▶ _WHAT YOU HAVE TO DO_:
Each line in the material below, starting at the one with "Is M14F bad" and ending at the one with "M14F beside target R109 and F113.", is to be reproduced exactly; no picture is to be copied.

EXTRACTED MATERIAL: Begin

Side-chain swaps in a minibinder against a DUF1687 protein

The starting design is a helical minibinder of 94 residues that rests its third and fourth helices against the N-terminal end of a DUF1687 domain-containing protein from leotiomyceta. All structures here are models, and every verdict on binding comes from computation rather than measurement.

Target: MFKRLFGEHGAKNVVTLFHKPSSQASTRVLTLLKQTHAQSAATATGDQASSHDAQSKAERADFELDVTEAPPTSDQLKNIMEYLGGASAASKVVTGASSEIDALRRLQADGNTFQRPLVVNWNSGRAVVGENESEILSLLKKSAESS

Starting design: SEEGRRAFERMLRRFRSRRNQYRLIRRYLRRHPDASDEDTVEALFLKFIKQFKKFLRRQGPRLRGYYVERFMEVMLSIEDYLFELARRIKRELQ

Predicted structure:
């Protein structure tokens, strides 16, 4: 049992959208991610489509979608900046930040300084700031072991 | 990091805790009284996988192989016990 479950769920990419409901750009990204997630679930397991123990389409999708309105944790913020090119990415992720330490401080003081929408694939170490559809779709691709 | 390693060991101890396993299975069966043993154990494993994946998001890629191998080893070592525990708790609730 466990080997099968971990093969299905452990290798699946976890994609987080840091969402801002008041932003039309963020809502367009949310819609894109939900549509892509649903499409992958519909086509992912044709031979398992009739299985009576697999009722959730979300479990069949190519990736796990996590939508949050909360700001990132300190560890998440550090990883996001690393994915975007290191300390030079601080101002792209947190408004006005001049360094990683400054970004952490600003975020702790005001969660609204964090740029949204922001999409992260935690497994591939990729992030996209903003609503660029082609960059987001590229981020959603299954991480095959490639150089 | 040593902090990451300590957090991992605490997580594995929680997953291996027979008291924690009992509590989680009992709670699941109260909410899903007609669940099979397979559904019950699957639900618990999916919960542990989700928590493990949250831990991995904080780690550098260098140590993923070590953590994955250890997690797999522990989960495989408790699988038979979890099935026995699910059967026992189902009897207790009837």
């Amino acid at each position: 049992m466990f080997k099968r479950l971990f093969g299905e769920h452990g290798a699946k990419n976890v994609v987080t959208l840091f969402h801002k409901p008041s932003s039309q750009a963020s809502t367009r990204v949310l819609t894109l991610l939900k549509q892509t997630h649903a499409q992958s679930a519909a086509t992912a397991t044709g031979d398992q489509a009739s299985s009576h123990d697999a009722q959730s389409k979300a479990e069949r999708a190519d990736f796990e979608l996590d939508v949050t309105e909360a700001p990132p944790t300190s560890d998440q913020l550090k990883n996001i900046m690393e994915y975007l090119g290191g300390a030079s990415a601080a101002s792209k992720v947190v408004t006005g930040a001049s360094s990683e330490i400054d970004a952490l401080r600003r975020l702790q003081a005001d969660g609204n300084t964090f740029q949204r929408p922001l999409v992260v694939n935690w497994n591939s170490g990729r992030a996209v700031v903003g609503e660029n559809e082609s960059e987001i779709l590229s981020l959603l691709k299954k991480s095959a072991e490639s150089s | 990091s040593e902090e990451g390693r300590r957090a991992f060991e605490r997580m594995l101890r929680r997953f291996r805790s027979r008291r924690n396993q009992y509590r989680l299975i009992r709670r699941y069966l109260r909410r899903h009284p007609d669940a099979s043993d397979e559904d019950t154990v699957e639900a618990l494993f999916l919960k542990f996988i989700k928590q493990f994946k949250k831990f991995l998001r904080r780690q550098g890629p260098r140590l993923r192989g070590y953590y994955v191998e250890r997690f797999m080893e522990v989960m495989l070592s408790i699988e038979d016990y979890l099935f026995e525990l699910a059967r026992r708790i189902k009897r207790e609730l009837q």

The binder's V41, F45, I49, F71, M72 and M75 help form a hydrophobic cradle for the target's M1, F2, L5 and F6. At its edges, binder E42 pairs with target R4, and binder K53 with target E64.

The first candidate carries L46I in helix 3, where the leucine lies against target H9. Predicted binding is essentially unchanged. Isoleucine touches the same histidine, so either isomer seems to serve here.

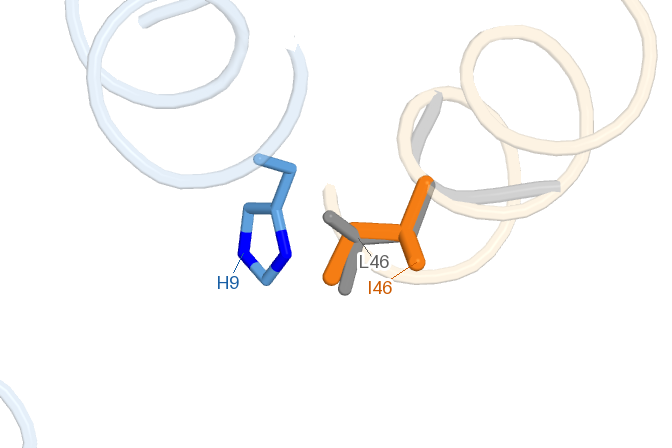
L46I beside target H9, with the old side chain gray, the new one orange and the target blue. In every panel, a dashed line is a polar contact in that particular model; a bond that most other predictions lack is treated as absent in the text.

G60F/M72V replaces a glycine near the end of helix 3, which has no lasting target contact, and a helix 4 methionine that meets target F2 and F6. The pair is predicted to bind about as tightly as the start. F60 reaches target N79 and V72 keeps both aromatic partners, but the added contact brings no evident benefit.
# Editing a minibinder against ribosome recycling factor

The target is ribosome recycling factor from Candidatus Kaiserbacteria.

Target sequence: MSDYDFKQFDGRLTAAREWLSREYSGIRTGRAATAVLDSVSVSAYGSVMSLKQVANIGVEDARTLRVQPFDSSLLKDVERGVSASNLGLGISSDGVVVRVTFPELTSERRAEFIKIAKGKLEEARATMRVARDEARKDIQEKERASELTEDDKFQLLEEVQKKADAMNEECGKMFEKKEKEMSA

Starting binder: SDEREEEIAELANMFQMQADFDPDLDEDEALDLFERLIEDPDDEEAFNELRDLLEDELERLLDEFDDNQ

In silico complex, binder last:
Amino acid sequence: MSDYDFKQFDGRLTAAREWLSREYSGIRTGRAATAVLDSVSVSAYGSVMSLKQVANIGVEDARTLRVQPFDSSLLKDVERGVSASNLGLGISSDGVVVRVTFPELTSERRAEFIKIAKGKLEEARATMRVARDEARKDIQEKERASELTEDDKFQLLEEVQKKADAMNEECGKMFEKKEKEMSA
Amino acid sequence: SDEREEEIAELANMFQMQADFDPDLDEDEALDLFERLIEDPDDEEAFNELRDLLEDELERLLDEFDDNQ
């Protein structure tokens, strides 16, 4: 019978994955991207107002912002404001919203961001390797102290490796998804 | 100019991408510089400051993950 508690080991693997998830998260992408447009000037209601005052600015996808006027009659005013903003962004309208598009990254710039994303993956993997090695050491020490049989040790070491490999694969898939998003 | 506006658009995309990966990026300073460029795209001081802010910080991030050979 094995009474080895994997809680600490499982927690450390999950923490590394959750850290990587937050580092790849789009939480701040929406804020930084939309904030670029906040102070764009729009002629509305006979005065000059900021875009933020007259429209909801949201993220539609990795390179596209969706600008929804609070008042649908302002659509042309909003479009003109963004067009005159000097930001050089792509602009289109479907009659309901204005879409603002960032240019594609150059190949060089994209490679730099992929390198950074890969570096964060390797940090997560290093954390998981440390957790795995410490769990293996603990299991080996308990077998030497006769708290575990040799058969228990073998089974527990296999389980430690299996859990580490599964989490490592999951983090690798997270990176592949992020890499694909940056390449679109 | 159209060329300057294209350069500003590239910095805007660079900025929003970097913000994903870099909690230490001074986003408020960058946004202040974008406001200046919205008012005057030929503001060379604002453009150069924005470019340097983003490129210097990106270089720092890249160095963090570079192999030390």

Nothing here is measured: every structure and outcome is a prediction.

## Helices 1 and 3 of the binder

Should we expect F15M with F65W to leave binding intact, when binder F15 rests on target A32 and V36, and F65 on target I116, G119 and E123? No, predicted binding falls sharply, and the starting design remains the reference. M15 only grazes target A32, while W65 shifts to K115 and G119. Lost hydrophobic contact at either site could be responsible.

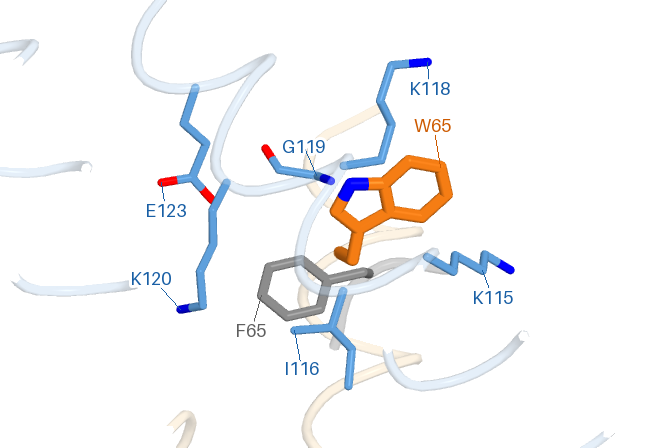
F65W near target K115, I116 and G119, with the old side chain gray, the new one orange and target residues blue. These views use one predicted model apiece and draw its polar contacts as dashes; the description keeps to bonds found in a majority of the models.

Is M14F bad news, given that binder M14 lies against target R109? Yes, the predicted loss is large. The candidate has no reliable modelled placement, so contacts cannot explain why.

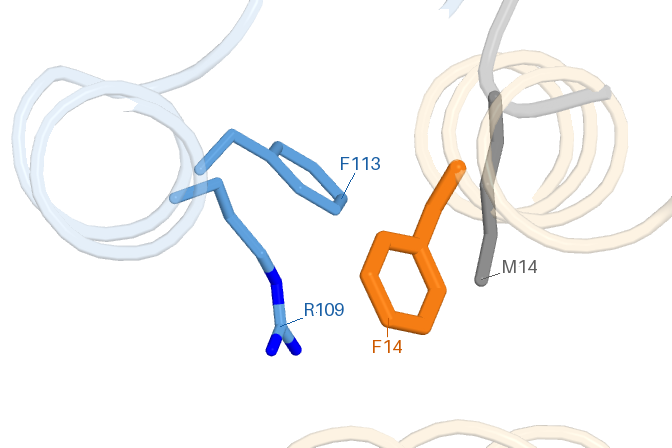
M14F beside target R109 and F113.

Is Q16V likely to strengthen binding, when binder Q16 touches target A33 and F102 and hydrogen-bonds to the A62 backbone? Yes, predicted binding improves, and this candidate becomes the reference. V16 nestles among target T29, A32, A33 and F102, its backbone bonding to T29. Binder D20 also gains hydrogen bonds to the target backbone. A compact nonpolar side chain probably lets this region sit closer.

EXTRACTED MATERIAL: End

▶ _SOLUTION TO THIS TASK_:
Is M14F bad news, given that binder M14 lies against target R109? Yes, the predicted loss is large. The candidate has no reliable modelled placement, so contacts cannot explain why.

M14F beside target R109 and F113.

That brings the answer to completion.